■ **Exercise description**
Whenever a line below includes "with", add it to the tally, then give the total and nothing more.

■ **Given records**
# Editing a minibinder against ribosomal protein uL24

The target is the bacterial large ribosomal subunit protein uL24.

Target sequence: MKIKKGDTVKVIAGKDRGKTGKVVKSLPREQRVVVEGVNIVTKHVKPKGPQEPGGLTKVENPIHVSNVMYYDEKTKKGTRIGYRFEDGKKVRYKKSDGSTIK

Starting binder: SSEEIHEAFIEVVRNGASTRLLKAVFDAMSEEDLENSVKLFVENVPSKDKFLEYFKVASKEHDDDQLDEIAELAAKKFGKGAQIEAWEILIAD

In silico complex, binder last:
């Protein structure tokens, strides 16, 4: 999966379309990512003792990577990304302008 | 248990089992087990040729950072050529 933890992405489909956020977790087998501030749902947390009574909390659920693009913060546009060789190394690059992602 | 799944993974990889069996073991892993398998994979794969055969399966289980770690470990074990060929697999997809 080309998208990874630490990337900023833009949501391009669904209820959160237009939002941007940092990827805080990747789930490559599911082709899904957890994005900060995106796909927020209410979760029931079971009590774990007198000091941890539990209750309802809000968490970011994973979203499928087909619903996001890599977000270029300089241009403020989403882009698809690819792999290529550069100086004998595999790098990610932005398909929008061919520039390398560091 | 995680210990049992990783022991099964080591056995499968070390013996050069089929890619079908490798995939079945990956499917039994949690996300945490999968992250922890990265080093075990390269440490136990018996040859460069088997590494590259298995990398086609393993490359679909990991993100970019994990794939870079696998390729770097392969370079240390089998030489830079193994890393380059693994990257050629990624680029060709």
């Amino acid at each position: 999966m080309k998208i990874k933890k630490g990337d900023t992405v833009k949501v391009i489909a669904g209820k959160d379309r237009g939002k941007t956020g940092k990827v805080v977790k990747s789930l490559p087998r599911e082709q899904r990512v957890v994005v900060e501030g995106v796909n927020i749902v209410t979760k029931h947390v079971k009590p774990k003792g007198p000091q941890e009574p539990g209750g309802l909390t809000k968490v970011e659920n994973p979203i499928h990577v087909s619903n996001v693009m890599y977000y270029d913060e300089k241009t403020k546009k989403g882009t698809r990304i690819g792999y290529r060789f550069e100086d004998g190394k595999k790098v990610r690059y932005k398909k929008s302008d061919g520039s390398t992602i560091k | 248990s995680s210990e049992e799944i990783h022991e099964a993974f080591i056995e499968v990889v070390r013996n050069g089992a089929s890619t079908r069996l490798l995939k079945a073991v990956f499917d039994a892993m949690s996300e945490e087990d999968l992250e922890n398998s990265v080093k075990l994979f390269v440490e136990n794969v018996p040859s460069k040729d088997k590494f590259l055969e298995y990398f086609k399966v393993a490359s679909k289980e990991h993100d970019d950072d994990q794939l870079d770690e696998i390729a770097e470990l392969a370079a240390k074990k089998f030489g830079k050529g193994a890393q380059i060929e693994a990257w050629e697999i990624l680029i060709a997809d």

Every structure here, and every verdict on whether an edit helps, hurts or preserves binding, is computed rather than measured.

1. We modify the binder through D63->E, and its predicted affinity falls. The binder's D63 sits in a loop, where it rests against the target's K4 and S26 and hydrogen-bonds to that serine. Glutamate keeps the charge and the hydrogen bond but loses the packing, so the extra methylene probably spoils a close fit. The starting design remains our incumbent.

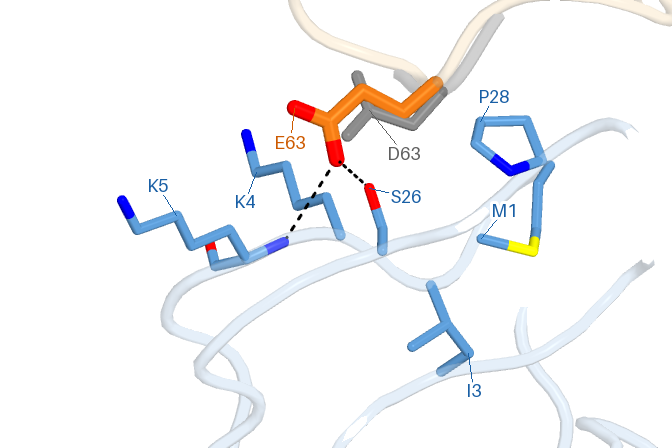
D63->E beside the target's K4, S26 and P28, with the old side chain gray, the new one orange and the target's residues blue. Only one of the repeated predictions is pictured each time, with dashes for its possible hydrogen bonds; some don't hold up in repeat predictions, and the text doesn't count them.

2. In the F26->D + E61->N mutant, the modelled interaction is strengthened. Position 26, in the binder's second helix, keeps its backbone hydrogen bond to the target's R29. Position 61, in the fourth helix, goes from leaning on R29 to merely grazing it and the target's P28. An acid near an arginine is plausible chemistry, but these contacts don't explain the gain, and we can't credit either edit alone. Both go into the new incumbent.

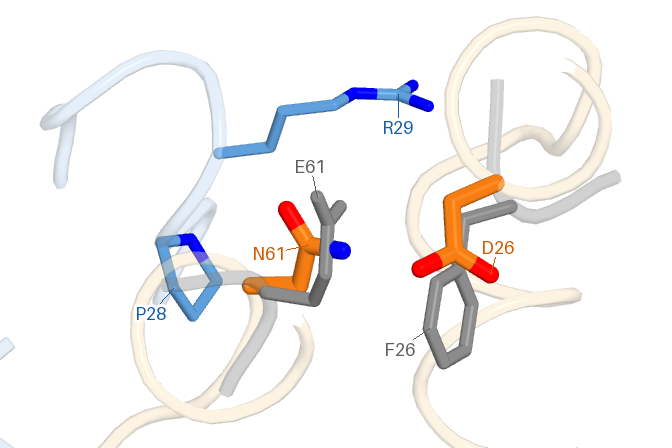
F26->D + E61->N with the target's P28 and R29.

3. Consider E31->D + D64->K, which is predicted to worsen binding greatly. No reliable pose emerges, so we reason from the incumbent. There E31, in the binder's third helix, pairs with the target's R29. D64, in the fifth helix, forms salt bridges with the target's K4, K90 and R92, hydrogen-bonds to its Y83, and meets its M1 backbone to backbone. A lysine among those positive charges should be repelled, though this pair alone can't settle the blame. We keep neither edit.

■ **Answer to this task**
3